My oldest continuous friend, Allen Jokinen, turns seventy today. He lived right behind our house. In fact, he still lives there. I have quoted him in today’s batch: “Nothing is impossible if not barred by time.” I remember this kernel of entirely annoying wisdom because all through junior high school on our walk to and from he saw fit to remind me of it minimally once a week, usually gleefully, and certainly often enough so that for the first time in my life I entertained the idea of doing another person grave bodily harm. I though I might fetch him a clap upside his head with my science book and exclaim, “Gee, you’re right, Allen, anything is possible if not barred by time."

Lastly, I have quoted Susan Sontang twice not only because I like the quotes themselves, but also because I had the great pleasure and good fortune of being in her film class while at Rutgers. She was nothing like famous then, but even the callow fellow I was back then knew this person to be in a league of her own. She made us watch the shower scene in Psycho eight times in a row, and I am here to tell you it never got any less scary.

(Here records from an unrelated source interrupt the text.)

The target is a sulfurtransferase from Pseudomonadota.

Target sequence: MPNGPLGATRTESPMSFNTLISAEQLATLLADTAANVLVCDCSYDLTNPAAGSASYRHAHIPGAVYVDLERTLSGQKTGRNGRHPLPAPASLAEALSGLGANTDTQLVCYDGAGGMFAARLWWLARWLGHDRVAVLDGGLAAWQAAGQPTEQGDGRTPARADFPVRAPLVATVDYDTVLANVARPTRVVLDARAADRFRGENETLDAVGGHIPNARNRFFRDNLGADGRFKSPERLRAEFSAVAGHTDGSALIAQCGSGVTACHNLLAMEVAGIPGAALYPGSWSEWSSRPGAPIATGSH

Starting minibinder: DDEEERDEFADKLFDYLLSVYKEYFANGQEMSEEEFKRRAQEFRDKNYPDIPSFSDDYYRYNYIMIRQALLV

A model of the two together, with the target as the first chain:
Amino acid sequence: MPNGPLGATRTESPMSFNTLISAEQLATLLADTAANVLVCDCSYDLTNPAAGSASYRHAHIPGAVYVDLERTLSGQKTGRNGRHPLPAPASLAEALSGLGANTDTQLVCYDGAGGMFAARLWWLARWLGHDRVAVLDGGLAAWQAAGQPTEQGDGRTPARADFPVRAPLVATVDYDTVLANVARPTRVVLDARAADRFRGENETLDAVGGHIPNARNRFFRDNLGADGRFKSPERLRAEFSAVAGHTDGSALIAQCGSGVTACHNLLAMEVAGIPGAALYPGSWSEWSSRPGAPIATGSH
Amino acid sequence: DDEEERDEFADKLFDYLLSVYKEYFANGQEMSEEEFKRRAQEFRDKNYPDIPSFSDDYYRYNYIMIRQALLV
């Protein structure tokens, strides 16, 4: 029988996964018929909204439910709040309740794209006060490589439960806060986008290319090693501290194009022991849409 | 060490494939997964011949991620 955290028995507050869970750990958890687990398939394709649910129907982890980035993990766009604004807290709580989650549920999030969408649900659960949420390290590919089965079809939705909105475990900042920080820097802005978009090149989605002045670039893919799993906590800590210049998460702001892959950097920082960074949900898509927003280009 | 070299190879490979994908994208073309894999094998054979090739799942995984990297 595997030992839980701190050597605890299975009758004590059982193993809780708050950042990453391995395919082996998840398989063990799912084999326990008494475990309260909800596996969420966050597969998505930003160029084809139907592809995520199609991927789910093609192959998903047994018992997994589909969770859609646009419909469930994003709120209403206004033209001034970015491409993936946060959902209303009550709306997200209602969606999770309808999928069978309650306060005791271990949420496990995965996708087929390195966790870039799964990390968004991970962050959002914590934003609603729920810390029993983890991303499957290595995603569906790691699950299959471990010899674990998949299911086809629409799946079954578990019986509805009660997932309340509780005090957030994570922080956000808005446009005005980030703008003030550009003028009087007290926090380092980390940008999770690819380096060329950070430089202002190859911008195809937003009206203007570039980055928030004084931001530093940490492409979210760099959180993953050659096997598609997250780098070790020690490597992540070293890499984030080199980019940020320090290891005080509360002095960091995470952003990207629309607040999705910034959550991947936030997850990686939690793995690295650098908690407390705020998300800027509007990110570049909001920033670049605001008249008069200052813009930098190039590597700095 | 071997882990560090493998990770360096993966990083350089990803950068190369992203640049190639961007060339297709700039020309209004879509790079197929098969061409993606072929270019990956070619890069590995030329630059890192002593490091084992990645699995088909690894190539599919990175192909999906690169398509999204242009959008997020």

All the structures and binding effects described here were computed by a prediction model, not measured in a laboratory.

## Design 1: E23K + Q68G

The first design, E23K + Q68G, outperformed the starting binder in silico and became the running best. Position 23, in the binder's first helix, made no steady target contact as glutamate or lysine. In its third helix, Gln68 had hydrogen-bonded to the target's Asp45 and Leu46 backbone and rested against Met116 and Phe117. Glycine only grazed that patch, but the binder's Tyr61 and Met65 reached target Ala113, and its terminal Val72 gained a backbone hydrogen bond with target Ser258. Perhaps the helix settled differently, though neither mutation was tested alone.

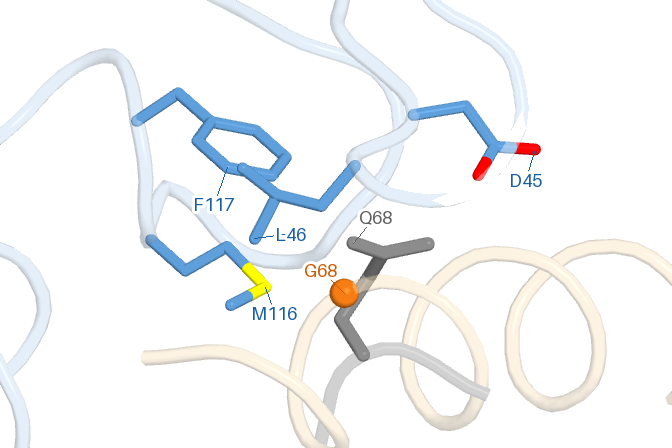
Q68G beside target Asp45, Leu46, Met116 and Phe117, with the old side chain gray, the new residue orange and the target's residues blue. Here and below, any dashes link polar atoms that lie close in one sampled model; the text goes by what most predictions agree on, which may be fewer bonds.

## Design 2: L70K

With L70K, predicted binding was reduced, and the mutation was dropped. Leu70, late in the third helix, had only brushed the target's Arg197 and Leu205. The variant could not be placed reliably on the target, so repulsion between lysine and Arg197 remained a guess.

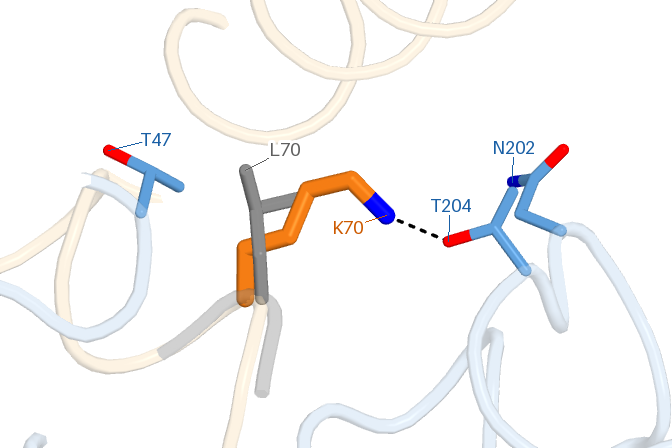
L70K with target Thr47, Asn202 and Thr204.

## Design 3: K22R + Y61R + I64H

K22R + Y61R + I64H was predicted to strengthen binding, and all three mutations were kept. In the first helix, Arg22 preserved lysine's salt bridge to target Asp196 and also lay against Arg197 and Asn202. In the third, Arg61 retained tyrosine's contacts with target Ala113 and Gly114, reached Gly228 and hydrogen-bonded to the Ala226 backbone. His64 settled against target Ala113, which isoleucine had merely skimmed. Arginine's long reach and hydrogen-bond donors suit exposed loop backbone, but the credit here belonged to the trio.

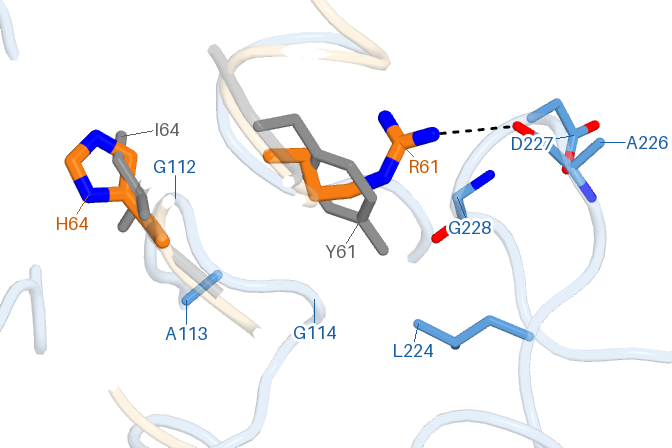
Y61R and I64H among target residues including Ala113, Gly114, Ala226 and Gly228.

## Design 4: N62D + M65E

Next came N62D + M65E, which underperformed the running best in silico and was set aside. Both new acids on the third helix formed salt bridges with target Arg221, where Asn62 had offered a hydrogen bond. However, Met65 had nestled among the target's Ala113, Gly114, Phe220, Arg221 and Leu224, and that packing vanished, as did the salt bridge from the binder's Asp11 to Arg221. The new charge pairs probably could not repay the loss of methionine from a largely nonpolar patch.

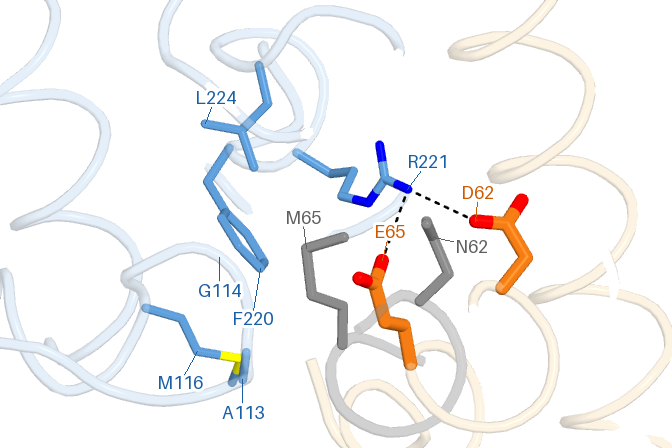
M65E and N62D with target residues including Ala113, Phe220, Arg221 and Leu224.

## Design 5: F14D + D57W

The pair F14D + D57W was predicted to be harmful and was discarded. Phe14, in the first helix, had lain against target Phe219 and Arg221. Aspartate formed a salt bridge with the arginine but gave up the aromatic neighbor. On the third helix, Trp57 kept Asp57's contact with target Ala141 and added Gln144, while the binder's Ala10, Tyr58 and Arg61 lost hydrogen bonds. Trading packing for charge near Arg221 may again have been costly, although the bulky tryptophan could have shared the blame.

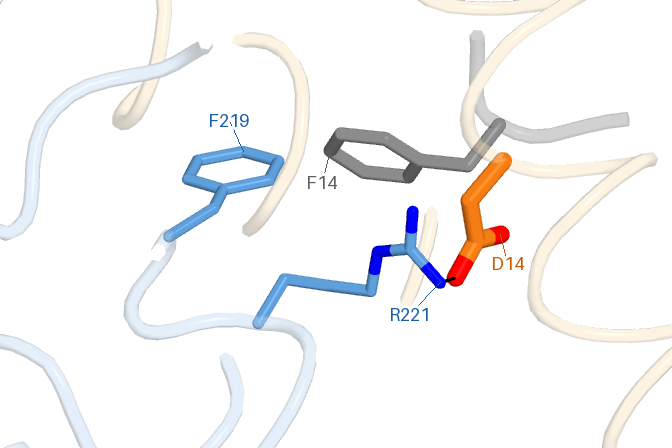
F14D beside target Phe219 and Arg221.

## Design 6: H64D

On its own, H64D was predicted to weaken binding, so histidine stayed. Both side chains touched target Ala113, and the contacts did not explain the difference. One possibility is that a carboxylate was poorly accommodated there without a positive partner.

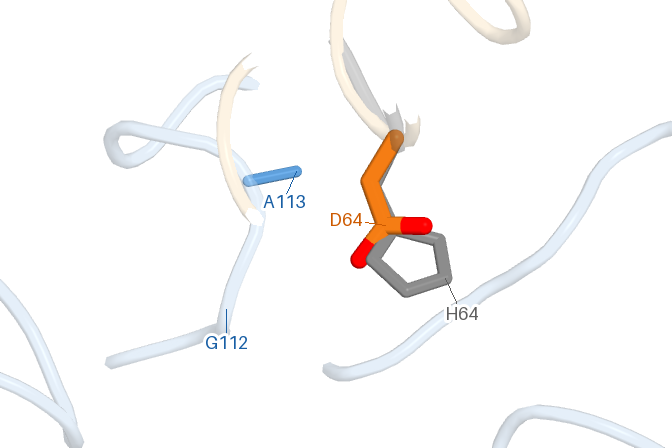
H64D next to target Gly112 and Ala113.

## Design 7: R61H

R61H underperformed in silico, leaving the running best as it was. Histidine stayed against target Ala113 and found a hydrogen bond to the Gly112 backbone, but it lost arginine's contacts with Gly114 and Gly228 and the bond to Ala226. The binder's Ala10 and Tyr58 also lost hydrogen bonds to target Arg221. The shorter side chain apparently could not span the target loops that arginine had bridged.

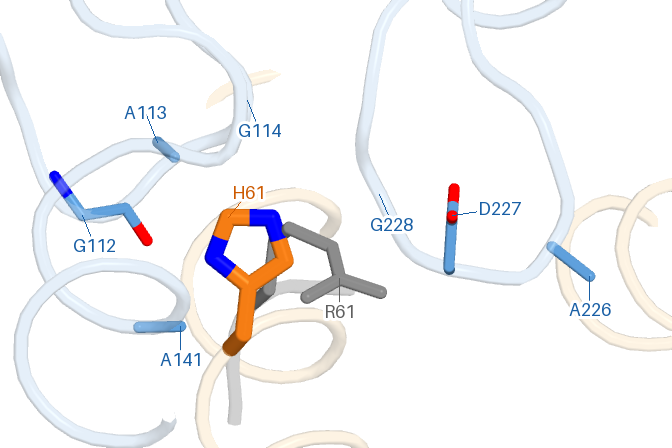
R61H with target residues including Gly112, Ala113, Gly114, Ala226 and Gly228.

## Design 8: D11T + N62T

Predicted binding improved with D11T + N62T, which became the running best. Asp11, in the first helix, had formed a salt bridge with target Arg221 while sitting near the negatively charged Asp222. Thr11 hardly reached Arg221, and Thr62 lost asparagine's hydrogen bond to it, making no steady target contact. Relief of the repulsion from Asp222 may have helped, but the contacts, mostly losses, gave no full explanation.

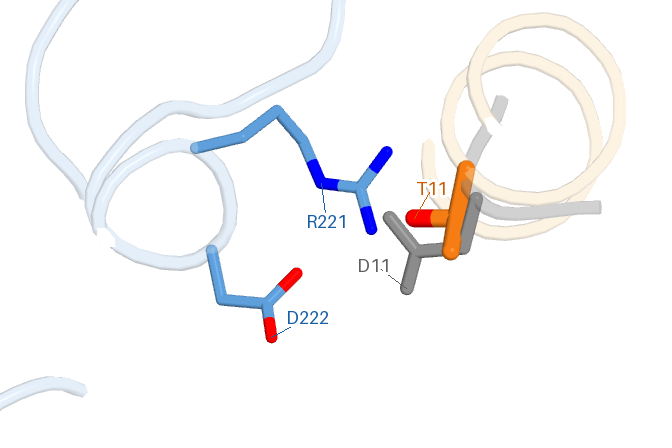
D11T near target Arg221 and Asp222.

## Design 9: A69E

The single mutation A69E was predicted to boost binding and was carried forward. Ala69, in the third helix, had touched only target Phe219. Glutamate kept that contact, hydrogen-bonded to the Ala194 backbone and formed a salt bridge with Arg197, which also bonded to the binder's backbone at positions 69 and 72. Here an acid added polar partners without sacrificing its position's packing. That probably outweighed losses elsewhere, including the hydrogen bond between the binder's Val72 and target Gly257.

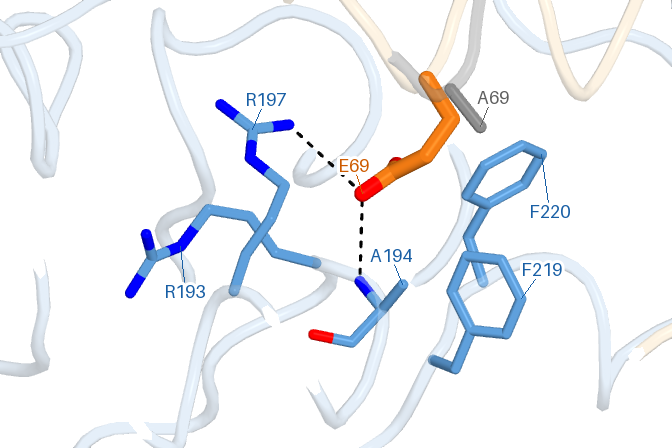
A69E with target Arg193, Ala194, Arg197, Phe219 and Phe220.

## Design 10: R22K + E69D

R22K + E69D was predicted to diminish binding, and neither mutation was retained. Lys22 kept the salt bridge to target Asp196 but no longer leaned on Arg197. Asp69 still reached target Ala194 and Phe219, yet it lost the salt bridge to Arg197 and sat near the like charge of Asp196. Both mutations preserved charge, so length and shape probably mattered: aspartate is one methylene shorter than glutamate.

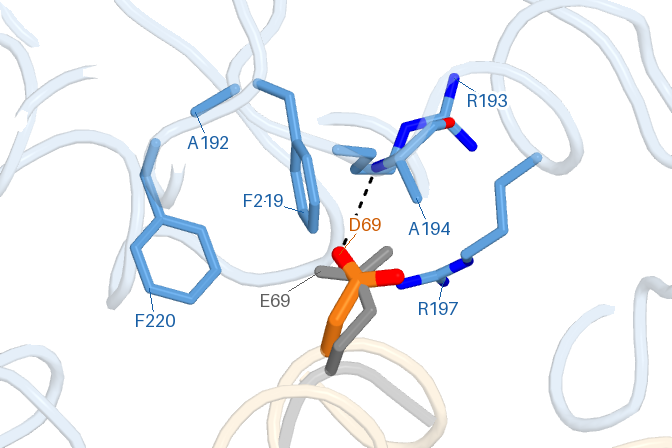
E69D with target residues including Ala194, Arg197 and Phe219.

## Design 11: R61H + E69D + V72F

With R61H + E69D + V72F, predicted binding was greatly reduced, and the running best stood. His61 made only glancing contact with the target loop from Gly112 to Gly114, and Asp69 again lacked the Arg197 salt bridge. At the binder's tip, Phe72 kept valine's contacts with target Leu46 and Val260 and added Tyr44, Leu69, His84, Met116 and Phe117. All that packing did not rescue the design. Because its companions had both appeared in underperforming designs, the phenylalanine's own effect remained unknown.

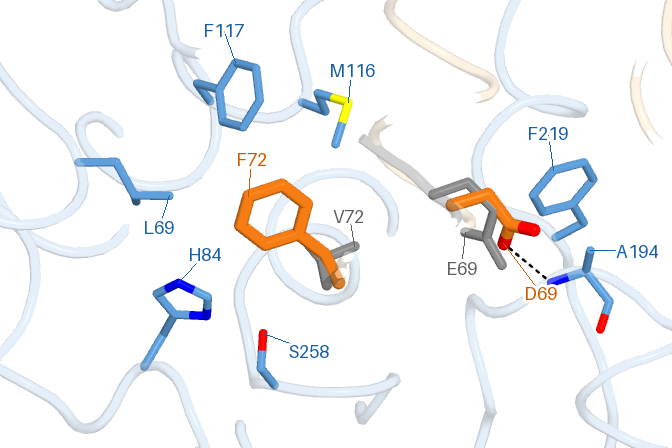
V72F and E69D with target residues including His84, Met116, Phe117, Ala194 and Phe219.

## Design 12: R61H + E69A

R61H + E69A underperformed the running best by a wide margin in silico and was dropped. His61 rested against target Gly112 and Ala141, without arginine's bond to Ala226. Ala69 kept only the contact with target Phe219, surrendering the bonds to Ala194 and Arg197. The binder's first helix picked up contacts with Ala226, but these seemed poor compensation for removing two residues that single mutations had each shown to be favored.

She also made us watch two consecutive hours of Andy Warhol’s Empire, which is a ten-hour epic that involves a stationary camera set up on the roof of a skyscraper near the the Empire State Building. 

We watched the segment from late afternoon until when the lights started coming on in the building. We were not allowed to talk or in any way avoid watching the footage. (And back then, of course, there were no cell phones or other handy devices by which people disengage from their immediate surroundings.) After twenty minutes or so, a very strange and wonderful thing began to happen: we really got into it, such that when a fly landed on the lens I swear to God it was at least as riveting and astonishing and dramatic as the sword fight between Hamlet and Laertes. And when the lights came on in the rooms one-by-one, we were filled with expectancy as to which window would light up next. She—and Warhol—had made us look at and see afresh all sorts of things we’d been taking for granted.

My regret is I did not pay as much attention as I should have in her class, partly because I was so young and stupid, and partly because I was mesmerized by her hands. She had fingers longer than mine, elegant, delicate, and—if anything—more exciting than the fly on the lens. She had—far and away—the most beautiful pair of hands I had ever seen up until then, matched today only by Holly’s hands.